• **MATERIAL PROVIDED**

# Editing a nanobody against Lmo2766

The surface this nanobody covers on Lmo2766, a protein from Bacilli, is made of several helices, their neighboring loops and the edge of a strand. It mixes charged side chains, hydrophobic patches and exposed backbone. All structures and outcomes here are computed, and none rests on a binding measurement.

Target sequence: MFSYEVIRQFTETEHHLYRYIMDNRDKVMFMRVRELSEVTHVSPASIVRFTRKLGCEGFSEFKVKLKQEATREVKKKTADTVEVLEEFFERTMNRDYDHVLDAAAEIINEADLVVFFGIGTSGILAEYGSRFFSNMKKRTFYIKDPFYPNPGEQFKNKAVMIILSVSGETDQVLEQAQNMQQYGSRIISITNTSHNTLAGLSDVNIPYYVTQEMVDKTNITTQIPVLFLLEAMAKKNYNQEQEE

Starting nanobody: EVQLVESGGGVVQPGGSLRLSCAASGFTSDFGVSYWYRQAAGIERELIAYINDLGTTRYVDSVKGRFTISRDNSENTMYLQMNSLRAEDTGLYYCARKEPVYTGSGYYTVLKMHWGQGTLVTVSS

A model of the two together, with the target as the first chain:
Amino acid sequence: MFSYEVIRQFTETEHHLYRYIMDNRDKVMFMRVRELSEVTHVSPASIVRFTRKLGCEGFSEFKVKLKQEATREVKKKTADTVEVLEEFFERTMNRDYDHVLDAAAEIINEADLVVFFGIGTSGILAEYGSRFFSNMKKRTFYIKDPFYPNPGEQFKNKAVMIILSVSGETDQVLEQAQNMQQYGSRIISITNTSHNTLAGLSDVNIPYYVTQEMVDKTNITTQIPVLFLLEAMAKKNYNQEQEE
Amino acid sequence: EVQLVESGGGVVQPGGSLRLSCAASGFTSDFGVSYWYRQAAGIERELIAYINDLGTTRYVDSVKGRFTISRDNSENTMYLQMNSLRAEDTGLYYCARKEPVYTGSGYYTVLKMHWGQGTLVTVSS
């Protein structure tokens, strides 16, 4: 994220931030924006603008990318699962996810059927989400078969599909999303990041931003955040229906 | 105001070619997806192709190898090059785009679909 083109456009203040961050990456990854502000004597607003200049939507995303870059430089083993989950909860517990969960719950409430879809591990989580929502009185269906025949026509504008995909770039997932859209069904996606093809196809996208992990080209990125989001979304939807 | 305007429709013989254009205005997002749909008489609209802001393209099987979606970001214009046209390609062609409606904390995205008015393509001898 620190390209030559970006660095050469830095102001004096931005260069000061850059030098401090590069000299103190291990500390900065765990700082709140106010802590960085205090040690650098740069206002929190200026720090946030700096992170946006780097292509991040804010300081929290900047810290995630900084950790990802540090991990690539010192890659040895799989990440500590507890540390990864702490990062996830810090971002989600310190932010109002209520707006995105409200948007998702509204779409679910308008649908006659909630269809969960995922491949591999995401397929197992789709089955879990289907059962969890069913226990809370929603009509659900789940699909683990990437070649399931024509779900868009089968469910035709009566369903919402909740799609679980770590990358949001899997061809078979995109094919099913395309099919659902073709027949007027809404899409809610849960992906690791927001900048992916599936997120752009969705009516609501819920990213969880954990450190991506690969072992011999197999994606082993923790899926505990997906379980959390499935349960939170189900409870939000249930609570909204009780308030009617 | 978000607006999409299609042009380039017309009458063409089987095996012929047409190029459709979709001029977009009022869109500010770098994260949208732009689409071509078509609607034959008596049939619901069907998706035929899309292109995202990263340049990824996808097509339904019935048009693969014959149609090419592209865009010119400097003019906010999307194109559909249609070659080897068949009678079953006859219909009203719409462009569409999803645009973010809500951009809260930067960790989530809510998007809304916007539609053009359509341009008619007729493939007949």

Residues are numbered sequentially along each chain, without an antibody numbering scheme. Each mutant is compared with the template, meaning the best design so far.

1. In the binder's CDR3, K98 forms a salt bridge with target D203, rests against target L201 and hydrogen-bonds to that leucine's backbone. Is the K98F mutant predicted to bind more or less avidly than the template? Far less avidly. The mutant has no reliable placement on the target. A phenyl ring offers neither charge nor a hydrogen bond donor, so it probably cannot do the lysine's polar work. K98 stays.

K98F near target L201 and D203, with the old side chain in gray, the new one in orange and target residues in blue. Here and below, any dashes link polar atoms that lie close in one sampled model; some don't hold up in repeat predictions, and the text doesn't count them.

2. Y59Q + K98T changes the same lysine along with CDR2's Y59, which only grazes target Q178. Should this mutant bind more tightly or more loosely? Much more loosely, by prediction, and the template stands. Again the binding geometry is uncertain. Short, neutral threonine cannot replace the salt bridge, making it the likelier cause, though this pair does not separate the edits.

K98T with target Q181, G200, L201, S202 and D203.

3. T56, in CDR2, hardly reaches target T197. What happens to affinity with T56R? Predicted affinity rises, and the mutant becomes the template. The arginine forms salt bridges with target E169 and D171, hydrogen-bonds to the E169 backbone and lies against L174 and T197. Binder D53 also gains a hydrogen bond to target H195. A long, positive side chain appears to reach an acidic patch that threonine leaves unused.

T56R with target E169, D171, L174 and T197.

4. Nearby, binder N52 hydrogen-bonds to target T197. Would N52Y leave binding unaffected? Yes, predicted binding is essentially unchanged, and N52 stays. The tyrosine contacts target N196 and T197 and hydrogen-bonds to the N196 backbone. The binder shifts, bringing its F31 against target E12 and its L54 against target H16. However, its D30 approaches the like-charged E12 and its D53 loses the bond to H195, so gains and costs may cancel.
==
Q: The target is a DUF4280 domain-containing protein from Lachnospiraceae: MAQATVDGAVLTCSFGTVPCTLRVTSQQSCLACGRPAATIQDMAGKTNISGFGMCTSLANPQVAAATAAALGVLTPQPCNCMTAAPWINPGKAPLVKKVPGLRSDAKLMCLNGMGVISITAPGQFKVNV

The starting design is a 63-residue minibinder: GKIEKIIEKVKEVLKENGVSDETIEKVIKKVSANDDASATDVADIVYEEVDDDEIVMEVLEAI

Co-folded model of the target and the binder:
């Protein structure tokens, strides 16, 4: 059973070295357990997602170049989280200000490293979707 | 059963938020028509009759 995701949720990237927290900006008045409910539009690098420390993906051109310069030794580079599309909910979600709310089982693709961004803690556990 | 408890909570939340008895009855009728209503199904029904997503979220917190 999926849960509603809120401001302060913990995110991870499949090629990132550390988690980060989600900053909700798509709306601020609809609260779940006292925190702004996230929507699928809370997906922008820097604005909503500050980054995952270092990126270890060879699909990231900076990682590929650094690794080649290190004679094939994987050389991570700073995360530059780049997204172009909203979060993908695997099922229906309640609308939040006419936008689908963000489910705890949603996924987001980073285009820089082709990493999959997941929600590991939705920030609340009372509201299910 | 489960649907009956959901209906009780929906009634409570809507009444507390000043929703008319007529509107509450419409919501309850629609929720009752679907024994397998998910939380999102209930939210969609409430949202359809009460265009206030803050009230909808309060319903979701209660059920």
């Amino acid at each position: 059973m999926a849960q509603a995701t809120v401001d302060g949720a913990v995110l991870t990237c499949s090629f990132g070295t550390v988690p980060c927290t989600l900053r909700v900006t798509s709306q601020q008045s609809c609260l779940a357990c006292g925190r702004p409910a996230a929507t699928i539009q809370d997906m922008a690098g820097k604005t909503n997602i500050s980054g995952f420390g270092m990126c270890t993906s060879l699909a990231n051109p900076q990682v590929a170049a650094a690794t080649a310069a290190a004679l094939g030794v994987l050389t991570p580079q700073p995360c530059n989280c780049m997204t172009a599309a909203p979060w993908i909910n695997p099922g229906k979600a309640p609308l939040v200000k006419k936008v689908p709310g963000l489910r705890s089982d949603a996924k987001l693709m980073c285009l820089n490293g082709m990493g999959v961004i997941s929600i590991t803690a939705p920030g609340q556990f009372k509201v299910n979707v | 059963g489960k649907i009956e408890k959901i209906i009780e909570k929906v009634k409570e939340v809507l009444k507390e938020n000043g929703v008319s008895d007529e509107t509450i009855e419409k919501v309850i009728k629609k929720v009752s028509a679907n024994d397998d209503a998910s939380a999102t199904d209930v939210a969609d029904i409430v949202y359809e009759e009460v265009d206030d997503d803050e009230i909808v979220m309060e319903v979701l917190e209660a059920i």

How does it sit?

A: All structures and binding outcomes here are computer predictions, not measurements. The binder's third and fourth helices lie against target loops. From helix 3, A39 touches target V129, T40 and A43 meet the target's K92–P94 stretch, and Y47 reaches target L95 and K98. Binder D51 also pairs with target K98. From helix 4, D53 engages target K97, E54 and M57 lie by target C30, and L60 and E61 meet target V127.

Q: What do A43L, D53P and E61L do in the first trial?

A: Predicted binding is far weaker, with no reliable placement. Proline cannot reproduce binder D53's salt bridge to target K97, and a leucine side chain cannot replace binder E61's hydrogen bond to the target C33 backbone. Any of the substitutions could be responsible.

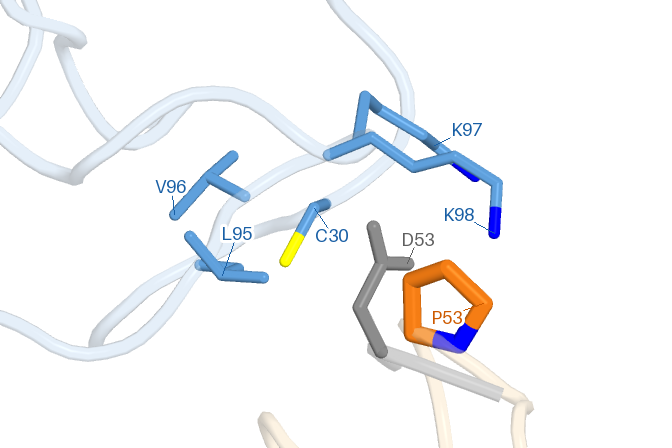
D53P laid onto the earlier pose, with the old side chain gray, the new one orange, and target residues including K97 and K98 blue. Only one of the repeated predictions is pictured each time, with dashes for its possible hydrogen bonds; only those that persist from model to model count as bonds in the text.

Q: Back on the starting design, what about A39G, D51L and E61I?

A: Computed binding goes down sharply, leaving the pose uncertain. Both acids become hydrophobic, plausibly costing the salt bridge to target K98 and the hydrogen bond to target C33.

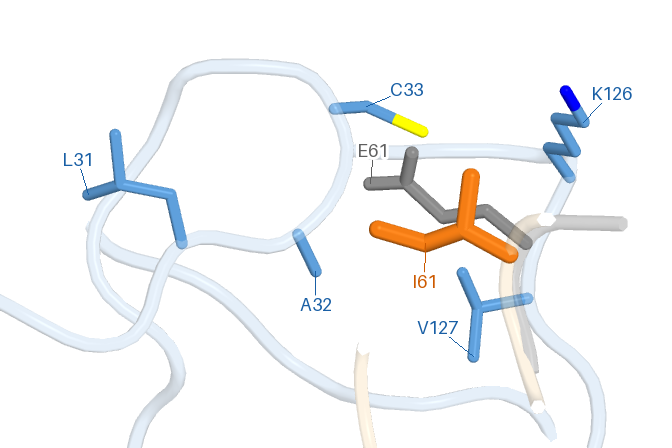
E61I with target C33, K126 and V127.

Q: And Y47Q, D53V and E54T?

• **TO DO**
Go over the listing above and return each line with "first".

• **RESULT BELOW**
A model of the two together, with the target as the first chain:
Q: What do A43L, D53P and E61L do in the first trial?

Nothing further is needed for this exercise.